Dataset records: Begin
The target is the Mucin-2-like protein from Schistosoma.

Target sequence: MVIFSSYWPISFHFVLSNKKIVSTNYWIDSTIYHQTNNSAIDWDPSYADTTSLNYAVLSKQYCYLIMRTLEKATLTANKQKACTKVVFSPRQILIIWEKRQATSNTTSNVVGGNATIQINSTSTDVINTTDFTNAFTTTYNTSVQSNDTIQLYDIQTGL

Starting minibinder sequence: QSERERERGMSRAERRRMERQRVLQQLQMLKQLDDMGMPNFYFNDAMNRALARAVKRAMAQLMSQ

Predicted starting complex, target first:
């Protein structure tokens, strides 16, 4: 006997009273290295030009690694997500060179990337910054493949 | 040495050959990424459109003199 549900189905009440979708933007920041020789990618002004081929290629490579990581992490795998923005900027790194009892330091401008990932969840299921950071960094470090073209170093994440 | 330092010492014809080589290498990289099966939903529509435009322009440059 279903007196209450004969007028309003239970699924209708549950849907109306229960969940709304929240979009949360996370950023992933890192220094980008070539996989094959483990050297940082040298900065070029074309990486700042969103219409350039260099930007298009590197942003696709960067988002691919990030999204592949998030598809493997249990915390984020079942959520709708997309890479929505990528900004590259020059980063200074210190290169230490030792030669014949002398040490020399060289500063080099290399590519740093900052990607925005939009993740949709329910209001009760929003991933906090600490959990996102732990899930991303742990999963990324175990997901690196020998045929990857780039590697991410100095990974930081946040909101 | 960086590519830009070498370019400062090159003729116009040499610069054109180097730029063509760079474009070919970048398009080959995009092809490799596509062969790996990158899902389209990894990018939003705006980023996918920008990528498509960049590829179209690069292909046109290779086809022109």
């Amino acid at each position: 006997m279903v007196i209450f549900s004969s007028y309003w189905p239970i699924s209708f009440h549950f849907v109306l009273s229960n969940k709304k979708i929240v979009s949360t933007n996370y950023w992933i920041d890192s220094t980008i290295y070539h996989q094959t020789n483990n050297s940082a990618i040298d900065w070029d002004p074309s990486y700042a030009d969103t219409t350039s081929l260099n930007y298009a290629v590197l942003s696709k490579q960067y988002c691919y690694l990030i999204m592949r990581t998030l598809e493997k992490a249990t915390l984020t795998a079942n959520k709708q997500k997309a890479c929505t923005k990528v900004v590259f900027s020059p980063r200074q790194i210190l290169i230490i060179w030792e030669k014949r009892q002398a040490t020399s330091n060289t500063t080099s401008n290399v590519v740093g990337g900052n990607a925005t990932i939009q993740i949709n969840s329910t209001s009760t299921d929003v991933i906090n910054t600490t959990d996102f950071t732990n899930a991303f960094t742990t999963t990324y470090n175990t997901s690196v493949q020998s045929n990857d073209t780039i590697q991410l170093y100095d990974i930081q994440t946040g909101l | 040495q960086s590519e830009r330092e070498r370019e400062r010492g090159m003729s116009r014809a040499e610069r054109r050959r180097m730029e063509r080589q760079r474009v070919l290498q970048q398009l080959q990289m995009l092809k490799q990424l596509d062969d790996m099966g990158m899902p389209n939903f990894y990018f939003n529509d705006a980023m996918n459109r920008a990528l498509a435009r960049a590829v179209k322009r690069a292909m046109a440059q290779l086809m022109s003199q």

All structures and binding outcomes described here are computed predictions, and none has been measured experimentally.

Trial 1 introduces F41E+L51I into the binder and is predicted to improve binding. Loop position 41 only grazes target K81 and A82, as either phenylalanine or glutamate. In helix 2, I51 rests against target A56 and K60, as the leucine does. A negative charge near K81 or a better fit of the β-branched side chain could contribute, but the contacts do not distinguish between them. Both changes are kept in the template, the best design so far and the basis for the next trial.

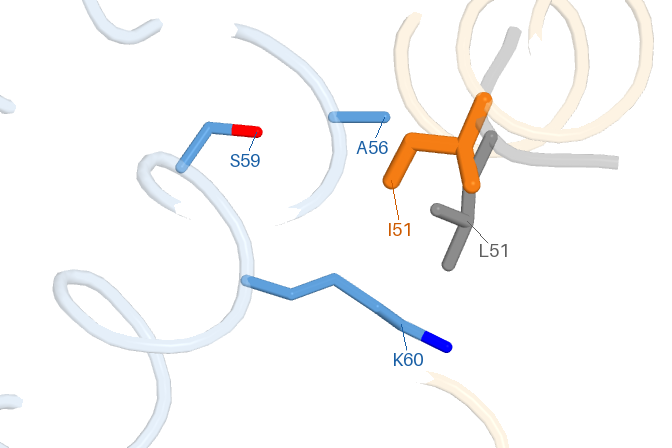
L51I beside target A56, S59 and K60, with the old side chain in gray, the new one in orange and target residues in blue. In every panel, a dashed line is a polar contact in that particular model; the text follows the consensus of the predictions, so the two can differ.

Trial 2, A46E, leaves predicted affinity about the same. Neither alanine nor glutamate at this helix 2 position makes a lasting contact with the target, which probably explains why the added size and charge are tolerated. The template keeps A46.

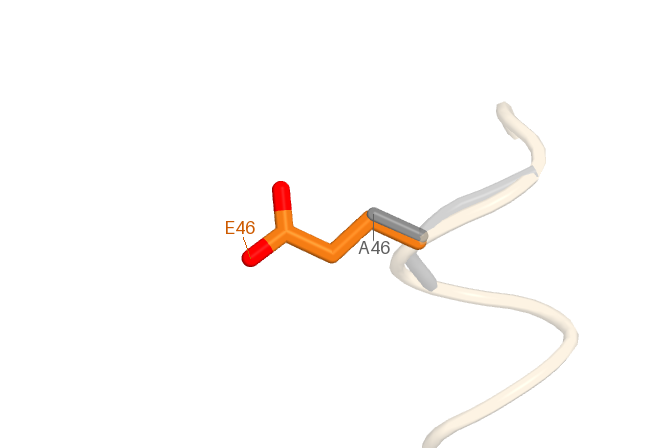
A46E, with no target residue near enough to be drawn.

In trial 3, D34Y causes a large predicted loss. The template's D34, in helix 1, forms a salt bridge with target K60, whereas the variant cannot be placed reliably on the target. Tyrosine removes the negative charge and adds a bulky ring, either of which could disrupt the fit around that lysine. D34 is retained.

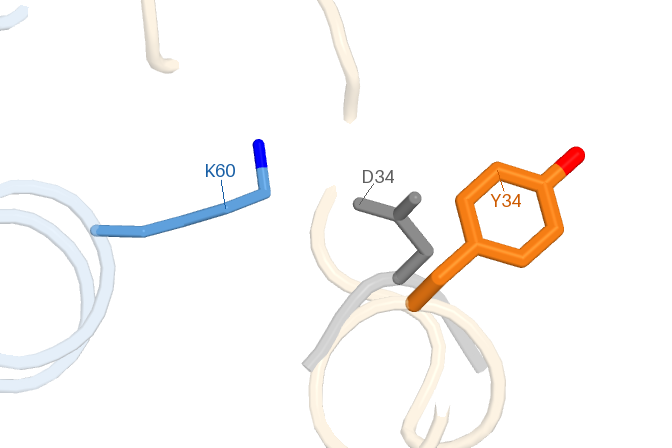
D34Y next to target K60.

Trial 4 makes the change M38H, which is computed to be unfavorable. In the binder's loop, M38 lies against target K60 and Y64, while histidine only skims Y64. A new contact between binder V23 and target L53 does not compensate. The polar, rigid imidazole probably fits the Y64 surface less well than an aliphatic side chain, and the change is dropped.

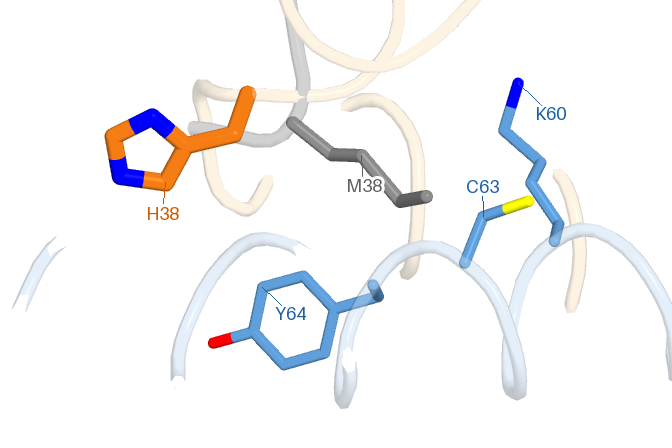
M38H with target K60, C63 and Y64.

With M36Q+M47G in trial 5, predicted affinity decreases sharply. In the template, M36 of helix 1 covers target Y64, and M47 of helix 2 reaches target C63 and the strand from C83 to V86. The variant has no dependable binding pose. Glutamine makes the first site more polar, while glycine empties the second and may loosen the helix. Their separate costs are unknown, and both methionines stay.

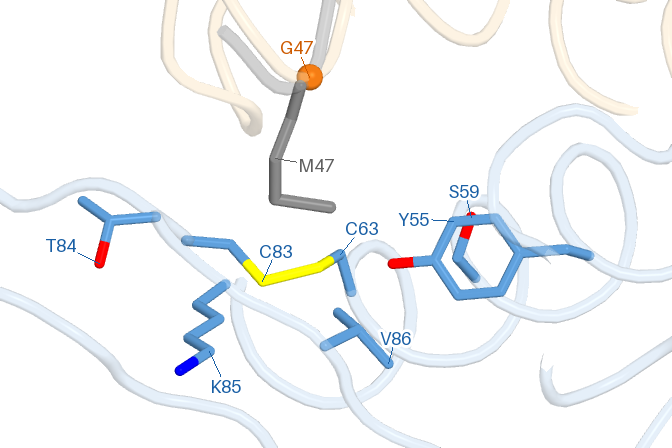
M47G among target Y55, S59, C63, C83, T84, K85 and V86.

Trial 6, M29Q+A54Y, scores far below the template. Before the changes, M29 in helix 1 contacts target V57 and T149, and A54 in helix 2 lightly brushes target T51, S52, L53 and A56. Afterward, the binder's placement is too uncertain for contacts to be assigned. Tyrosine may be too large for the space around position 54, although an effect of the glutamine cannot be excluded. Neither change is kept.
Dataset records: End
▶ Task brief: Print nothing but the lines above starting with the line that contains "Trial 4 makes" and going on through the line that contains "M38H with target K60, C63 and Y64.". Leave out the pictures.

▶ Reply:
Trial 4 makes the change M38H, which is computed to be unfavorable. In the binder's loop, M38 lies against target K60 and Y64, while histidine only skims Y64. A new contact between binder V23 and target L53 does not compensate. The polar, rigid imidazole probably fits the Y64 surface less well than an aliphatic side chain, and the change is dropped.

M38H with target K60, C63 and Y64.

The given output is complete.